Serangan terhadap Al-Salmi yang berbendera Kuwait adalah serangan terbaru terhadap kapal dagang oleh rudal atau drone udara Iran yang membawa bahan peledak di Selat Hormuz, sejak AS dan Israel menyerang Iran pada 28 Februari.
Konflik yang berlangsung selama sebulan ini telah menyebar ke seluruh Timur Tengah, menewaskan ribuan orang, mengganggu pasokan energi, dan mengancam akan menjerumuskan ekonomi global.
Harga minyak mentah sempat melonjak lagi setelah serangan terhadap kapal tanker tersebut, yang dapat mengangkut sekitar 2 juta barel minyak senilai lebih dari US$200 juta dengan harga saat ini.
Kuwait Petroleum, pemilik kapal, mengatakan serangan itu terjadi pada Selasa pagi, menyebabkan kebakaran dan kerusakan lambung kapal.
Pihak berwenang di Dubai kemudian mengatakan mereka telah berhasil mengendalikan kebakaran setelah serangan drone terhadap kapal tanker tersebut, tanpa kebocoran minyak dan tanpa cedera pada awak kapal.

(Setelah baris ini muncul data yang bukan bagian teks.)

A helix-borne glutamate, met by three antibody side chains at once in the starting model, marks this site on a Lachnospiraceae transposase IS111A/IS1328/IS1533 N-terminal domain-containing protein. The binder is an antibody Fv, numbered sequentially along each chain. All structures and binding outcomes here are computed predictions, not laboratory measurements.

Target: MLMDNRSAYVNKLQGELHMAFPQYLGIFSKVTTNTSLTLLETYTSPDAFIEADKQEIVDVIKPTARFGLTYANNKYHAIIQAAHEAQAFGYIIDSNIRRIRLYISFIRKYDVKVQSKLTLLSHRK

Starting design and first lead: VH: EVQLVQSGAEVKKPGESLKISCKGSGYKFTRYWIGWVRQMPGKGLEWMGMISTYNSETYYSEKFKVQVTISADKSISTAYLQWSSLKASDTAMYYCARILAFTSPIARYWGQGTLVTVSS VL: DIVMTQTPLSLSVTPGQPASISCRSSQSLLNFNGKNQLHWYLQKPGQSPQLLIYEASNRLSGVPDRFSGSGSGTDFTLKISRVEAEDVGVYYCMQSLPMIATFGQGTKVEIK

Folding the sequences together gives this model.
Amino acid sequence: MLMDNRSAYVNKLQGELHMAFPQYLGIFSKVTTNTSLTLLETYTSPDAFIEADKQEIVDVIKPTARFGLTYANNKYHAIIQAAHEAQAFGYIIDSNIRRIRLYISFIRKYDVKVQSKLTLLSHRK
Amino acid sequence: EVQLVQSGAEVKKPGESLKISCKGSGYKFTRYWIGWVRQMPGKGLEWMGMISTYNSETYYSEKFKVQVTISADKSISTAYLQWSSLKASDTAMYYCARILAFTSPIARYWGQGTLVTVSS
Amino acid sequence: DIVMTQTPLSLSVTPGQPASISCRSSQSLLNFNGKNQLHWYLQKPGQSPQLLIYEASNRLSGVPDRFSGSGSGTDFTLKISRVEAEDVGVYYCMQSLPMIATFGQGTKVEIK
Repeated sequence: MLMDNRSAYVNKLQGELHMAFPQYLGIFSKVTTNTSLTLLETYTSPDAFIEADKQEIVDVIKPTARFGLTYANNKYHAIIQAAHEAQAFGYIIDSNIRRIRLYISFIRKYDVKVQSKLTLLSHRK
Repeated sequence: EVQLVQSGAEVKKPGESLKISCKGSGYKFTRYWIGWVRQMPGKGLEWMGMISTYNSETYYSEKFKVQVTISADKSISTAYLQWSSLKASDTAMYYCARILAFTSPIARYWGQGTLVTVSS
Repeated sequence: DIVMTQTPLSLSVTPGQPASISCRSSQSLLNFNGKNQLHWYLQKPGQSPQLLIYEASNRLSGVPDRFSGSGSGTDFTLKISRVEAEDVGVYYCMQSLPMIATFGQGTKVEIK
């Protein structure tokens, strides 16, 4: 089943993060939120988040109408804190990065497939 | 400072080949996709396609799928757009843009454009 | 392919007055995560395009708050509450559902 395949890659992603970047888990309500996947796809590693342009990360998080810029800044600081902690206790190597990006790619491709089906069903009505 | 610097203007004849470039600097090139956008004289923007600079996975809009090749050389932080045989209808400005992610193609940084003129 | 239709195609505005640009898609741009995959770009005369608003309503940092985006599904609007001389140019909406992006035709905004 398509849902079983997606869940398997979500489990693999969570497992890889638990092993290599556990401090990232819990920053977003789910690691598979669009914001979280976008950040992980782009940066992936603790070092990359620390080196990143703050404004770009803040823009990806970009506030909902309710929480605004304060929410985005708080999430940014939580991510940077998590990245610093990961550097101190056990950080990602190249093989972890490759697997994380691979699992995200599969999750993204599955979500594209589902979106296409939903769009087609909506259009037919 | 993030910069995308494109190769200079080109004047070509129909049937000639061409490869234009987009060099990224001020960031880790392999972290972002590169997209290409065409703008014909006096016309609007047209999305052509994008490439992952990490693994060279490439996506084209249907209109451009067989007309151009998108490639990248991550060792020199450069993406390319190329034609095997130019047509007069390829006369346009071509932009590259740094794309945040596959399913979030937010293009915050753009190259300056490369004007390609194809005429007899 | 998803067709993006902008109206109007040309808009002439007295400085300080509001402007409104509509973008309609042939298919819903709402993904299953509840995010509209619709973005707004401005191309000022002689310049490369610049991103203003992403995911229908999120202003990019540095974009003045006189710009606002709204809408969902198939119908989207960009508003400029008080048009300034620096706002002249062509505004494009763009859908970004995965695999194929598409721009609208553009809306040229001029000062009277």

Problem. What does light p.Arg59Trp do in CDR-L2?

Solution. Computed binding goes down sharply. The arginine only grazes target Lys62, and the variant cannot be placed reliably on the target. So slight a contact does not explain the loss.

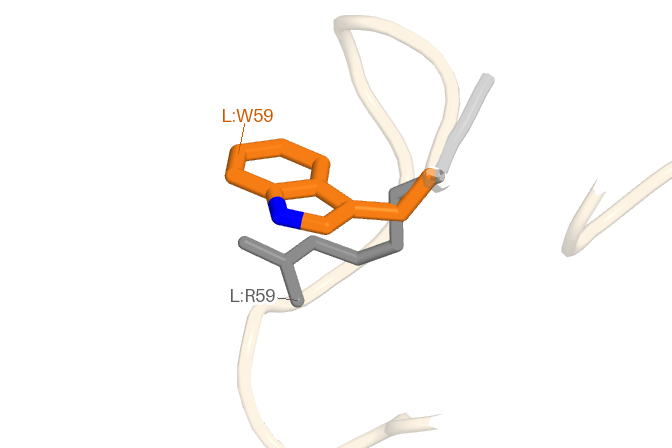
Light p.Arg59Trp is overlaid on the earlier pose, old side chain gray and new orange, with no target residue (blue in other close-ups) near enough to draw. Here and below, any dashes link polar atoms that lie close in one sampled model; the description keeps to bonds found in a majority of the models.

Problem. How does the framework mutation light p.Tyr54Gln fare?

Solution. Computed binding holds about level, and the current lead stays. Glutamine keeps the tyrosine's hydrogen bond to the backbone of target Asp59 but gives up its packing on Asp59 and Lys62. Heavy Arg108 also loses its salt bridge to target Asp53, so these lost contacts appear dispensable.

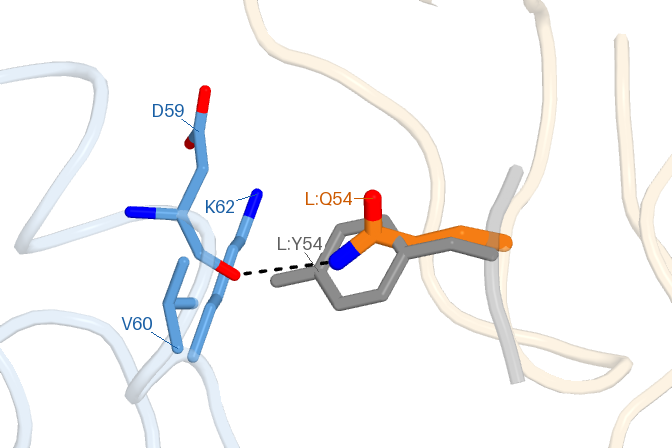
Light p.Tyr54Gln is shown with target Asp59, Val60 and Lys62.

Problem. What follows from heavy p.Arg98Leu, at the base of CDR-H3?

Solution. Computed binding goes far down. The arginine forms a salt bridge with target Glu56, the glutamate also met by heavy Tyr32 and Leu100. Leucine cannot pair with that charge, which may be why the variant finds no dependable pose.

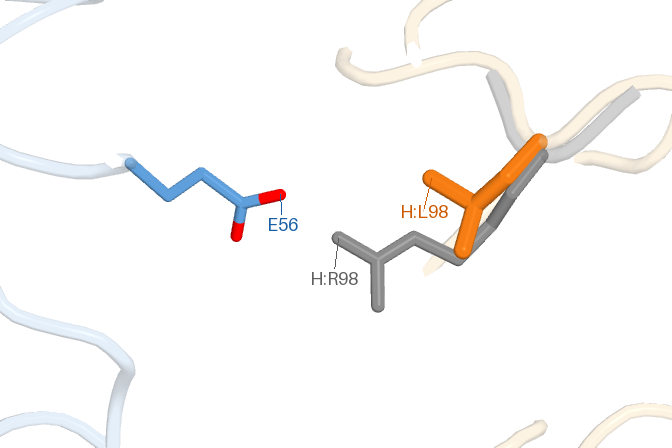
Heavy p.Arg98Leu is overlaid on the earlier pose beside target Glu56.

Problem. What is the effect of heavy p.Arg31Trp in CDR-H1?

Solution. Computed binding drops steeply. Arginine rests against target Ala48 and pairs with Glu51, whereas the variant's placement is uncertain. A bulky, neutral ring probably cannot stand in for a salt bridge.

Kenaikan harga minyak dan bahan bakar mulai membebani keuangan rumah tangga AS dan menjadi masalah politik bagi Trump dan Partai Republiknya menjelang pemilihan paruh waktu November, setelah berjanji untuk menurunkan harga energi dan meningkatkan produksi minyak dan gas AS.

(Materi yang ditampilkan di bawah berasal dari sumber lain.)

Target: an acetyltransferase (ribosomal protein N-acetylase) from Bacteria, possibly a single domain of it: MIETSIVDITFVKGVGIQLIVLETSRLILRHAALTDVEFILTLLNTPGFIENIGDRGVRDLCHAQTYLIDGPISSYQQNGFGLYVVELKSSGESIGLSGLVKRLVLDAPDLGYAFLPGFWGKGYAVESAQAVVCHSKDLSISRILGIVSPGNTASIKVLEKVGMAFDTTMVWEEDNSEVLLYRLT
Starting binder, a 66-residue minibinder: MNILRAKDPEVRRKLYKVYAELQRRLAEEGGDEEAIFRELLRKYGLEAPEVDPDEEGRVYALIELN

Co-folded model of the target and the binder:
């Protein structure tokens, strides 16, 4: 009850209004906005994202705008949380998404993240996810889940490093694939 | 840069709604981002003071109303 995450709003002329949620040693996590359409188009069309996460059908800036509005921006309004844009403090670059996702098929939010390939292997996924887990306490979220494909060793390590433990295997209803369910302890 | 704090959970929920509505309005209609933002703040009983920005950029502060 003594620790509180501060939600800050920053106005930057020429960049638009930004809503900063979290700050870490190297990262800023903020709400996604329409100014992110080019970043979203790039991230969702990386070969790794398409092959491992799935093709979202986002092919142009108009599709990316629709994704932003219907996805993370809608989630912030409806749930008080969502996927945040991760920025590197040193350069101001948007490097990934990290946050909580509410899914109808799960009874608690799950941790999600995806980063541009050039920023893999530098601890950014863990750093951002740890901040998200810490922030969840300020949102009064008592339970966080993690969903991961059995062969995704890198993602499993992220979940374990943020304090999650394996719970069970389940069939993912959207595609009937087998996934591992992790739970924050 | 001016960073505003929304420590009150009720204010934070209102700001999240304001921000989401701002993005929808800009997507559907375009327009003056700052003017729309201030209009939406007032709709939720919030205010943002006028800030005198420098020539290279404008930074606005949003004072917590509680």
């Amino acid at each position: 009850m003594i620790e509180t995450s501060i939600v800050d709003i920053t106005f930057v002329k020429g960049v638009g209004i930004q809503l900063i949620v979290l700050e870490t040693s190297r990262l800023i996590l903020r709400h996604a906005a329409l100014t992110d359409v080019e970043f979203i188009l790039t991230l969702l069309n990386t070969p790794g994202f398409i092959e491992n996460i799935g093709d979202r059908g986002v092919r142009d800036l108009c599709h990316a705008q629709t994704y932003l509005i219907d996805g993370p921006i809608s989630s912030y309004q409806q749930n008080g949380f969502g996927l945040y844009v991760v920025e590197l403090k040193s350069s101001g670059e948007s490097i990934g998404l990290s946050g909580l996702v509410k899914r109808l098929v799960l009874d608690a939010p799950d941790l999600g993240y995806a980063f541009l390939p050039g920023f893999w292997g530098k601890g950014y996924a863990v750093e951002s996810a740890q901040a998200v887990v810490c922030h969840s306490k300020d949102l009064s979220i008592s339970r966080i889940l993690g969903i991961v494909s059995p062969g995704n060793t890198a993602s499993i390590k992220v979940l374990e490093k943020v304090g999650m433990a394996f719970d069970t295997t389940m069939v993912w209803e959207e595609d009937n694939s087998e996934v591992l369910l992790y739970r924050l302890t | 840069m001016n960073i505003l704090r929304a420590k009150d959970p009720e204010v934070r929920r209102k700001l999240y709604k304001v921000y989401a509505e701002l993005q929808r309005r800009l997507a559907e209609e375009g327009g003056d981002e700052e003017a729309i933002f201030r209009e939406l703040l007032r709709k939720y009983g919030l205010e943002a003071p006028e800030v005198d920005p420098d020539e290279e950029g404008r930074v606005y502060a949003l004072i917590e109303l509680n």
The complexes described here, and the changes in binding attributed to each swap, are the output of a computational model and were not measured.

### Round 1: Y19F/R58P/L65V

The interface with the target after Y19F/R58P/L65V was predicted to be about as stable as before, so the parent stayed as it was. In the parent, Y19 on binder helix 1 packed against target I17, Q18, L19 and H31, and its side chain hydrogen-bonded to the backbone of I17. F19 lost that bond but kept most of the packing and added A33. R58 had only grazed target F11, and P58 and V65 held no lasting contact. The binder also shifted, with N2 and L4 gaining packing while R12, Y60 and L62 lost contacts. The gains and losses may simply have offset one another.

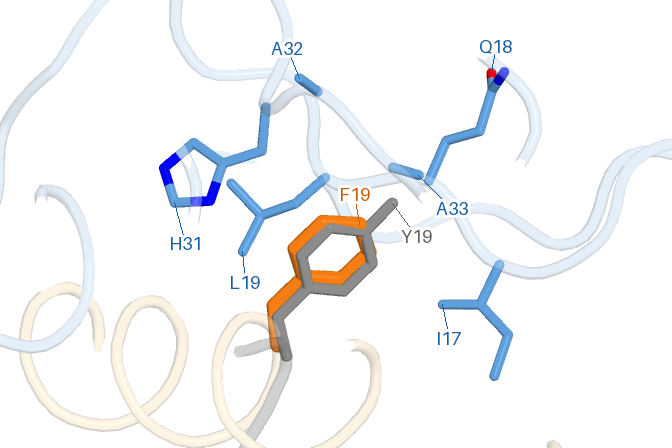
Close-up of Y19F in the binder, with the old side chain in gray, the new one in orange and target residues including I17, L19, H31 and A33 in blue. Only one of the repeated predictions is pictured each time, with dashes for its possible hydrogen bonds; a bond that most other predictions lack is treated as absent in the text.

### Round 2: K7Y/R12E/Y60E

Harga rata-rata eceran bensin nasional AS melampaui US$4 per galon untuk pertama kalinya dalam lebih dari tiga tahun pada hari Senin, data dari layanan pelacakan harga GasBuddy menunjukkan.
Pasokan global yang semakin ketat telah mendorong harga minyak mentah Brent acuan naik 56 persen bulan ini, kenaikan terbesar yang pernah tercatat, menjadi di atas US$113 per barel.
Trump mengancam sebelumnya mengancam akan "menghancurkan" pembangkit listrik dan instalasi pengolahan air tawar Iran jika Teheran tidak menyetujui persyaratan perdamaian "dalam waktu singkat", bahkan ketika ia mengklaim kemajuan diplomatik dalam mengakhiri perang yang dipicu oleh AS dan Israel.